A palladium-nanoparticle-catalyzed Tsuji-Trost reaction of 4,4,4-trifluorobut-2-en-1-yl acetate and ethyl(4,4,4-trifluorobut-2-en-1-yl)carbonate was accomplished with various nucleophiles including phenols, amines, and malonates. In the case of the phenols, isomerization of the double bond in the product (up to 20%) was observed as a side reaction. Further synthetic transformations including hydrogenation, the Diels-Alder reaction, and asymmetric dihydroxylation of a product were also examined.

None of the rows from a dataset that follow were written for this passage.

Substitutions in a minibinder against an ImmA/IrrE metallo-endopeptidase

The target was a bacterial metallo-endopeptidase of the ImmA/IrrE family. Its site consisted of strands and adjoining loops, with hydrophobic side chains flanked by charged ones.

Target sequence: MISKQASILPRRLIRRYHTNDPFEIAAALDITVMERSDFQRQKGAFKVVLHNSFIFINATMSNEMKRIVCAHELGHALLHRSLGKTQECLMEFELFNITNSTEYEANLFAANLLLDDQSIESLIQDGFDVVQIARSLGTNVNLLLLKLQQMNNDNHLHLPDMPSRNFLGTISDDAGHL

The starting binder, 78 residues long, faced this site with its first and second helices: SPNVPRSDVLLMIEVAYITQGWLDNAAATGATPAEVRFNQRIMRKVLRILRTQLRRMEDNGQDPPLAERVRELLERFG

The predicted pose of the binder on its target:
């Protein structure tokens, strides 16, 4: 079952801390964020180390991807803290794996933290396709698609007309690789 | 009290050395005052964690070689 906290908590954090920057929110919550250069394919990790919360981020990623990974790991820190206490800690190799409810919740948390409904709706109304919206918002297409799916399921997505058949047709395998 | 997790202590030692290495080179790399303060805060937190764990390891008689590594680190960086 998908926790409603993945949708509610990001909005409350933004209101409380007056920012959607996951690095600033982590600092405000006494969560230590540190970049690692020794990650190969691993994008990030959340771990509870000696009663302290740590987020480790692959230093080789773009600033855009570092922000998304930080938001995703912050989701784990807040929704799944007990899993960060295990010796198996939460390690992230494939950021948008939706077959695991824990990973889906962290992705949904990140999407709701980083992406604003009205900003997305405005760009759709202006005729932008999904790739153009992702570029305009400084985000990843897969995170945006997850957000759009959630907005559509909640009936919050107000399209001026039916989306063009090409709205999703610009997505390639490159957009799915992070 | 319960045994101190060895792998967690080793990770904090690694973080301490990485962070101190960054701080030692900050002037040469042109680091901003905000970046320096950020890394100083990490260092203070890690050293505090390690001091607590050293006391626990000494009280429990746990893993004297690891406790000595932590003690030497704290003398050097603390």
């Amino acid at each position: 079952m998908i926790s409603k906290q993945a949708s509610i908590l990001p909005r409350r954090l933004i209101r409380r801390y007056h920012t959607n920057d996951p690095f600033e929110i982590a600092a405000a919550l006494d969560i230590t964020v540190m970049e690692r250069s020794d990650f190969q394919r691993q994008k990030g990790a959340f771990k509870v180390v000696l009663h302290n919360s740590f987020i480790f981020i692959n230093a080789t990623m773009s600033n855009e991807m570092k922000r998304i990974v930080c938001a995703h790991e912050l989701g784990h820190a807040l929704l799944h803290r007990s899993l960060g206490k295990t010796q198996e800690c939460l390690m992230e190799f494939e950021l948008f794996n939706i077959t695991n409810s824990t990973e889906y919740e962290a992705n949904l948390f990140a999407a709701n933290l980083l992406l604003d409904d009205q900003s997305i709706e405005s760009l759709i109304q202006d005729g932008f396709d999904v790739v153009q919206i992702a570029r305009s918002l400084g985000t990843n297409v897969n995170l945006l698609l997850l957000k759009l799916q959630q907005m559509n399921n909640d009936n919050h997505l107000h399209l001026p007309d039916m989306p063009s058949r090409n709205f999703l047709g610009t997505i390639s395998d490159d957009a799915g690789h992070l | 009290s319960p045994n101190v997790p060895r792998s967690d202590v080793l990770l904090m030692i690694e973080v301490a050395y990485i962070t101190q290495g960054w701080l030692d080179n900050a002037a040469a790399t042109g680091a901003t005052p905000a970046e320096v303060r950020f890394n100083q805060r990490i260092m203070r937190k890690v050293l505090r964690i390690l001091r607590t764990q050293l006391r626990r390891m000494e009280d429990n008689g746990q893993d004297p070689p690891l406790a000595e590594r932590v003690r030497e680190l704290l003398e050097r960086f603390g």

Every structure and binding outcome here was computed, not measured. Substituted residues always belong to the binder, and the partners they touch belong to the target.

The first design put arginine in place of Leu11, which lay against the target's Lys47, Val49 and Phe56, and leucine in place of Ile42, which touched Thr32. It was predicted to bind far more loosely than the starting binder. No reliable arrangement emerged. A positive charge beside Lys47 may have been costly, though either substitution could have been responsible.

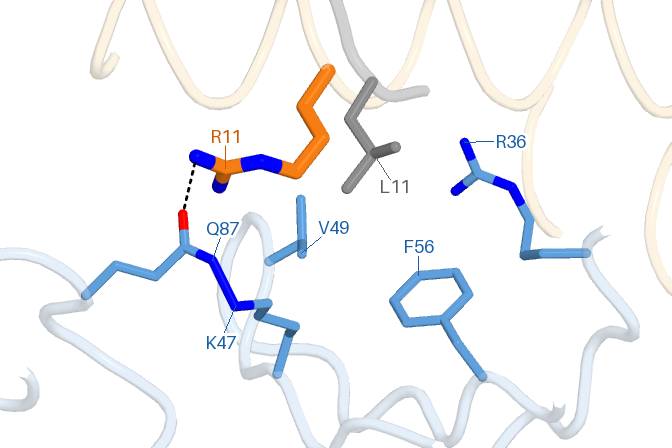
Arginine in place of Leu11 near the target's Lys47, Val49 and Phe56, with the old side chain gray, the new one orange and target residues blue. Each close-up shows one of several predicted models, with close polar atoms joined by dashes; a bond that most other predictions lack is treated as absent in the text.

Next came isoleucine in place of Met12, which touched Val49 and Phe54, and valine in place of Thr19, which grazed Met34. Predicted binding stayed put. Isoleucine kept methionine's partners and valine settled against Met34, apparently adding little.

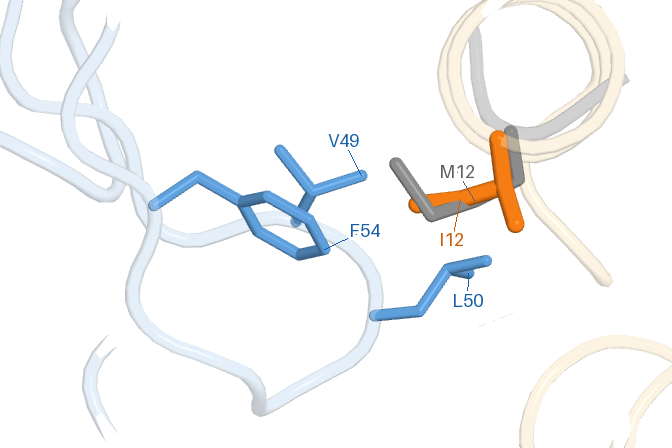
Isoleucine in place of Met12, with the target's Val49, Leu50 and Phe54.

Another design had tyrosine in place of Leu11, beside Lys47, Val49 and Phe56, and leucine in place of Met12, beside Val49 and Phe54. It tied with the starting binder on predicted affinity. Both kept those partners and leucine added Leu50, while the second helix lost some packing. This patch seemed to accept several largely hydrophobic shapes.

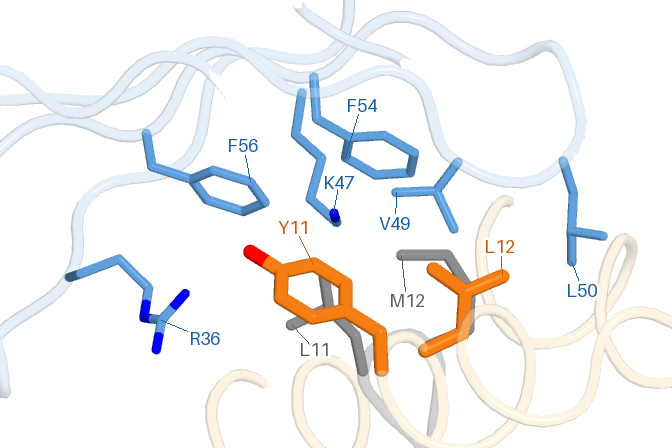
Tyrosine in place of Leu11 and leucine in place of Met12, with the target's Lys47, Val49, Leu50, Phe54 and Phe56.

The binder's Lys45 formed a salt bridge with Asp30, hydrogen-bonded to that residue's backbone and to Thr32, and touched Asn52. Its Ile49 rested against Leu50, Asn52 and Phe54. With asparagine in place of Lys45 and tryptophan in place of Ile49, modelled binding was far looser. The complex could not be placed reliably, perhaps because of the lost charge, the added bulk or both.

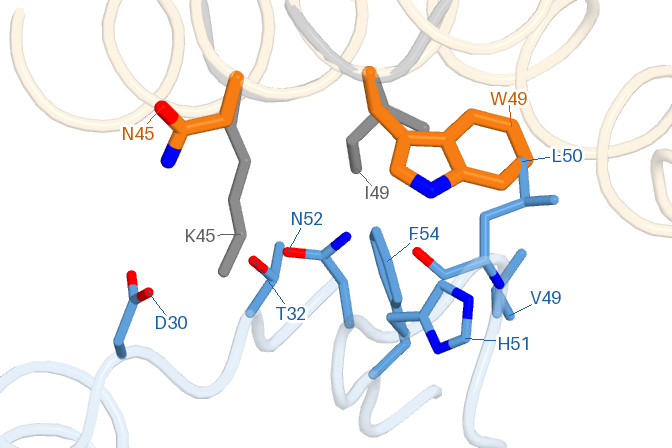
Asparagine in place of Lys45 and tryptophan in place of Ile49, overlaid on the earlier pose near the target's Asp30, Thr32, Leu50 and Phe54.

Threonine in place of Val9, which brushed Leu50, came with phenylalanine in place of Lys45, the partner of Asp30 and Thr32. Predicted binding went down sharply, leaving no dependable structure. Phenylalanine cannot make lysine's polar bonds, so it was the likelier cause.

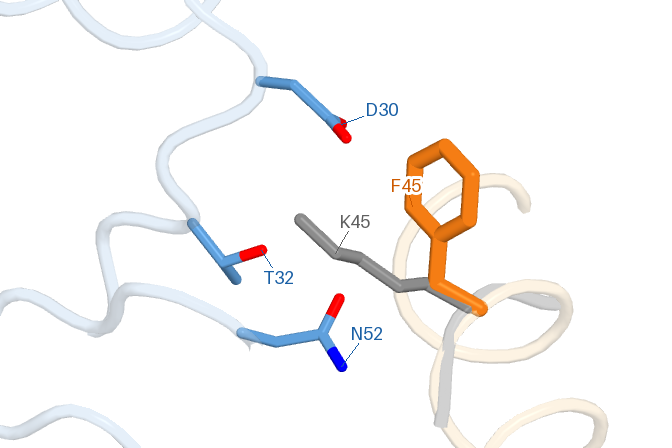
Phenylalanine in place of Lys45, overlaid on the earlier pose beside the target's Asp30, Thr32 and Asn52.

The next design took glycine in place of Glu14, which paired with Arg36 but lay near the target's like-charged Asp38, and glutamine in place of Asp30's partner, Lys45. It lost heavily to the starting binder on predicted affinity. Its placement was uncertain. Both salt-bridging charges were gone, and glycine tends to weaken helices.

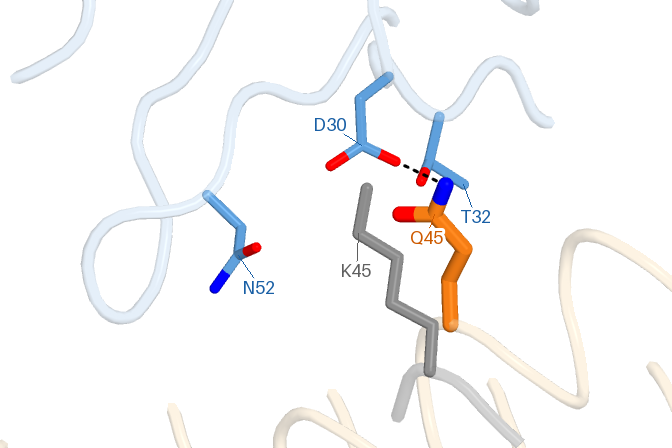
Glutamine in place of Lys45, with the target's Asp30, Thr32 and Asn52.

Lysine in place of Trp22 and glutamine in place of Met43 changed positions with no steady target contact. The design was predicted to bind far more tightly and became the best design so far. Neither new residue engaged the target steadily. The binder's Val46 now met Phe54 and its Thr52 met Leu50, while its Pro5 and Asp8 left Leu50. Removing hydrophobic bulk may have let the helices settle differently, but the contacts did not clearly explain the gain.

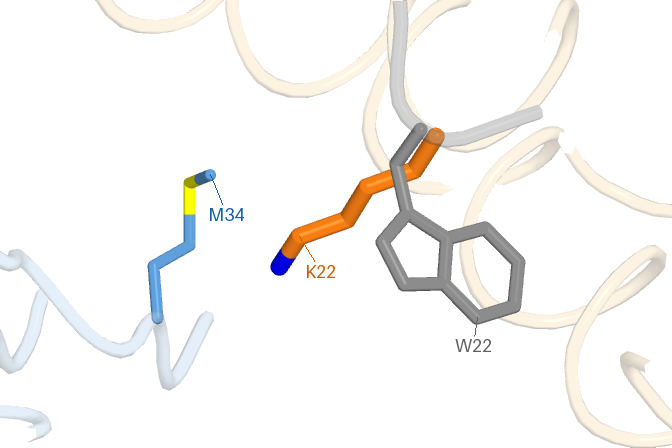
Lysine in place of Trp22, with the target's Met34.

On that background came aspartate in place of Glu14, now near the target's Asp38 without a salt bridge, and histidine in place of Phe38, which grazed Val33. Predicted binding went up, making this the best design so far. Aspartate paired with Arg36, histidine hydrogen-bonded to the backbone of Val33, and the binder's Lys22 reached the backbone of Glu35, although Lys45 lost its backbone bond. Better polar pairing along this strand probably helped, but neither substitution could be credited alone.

Quinazoline-4-piperidine sulfamides are specific inhibitors of human NPP1 and prevent pathological mineralization of valve interstitial cells

Ectonucleotide pyrophosphatase/PDE1 (NPP1) is an ectoenzyme, which plays a role in several disorders including calcific aortic valve disease (CAVD). So far, compounds that have been developed as inhibitors of NPP1 lack potency and specificity. Quinazoline‐4‐piperidine sulfamides (QPS) have been described as potent inhibitors of NPP1. However, their mode of inhibition as well as their selectivity and capacity to modify biological processes have not been investigated.

Triol-promoted activation of C–F bonds: Amination of benzylic fluorides under highly concentrated conditions mediated by 1,1,1-tris(hydroxymethyl)propane

Summary Activation of the C–F bond of benzylic fluorides was achieved using 1,1,1-tris(hydroxymethyl)propane (2) as a hydrogen bond-donating agent. Investigations demonstrated that hydrogen bond-donating solvents are promoting the activation and hydrogen bond-accepting ones are hindering it. However, the reaction is best run under highly concentrated conditions, where solvents cannot interfere with the interaction between the organofluorine compound and the triol. Various benzylic fluorides react with secondary amines or anilines to form benzylic amines in good yields.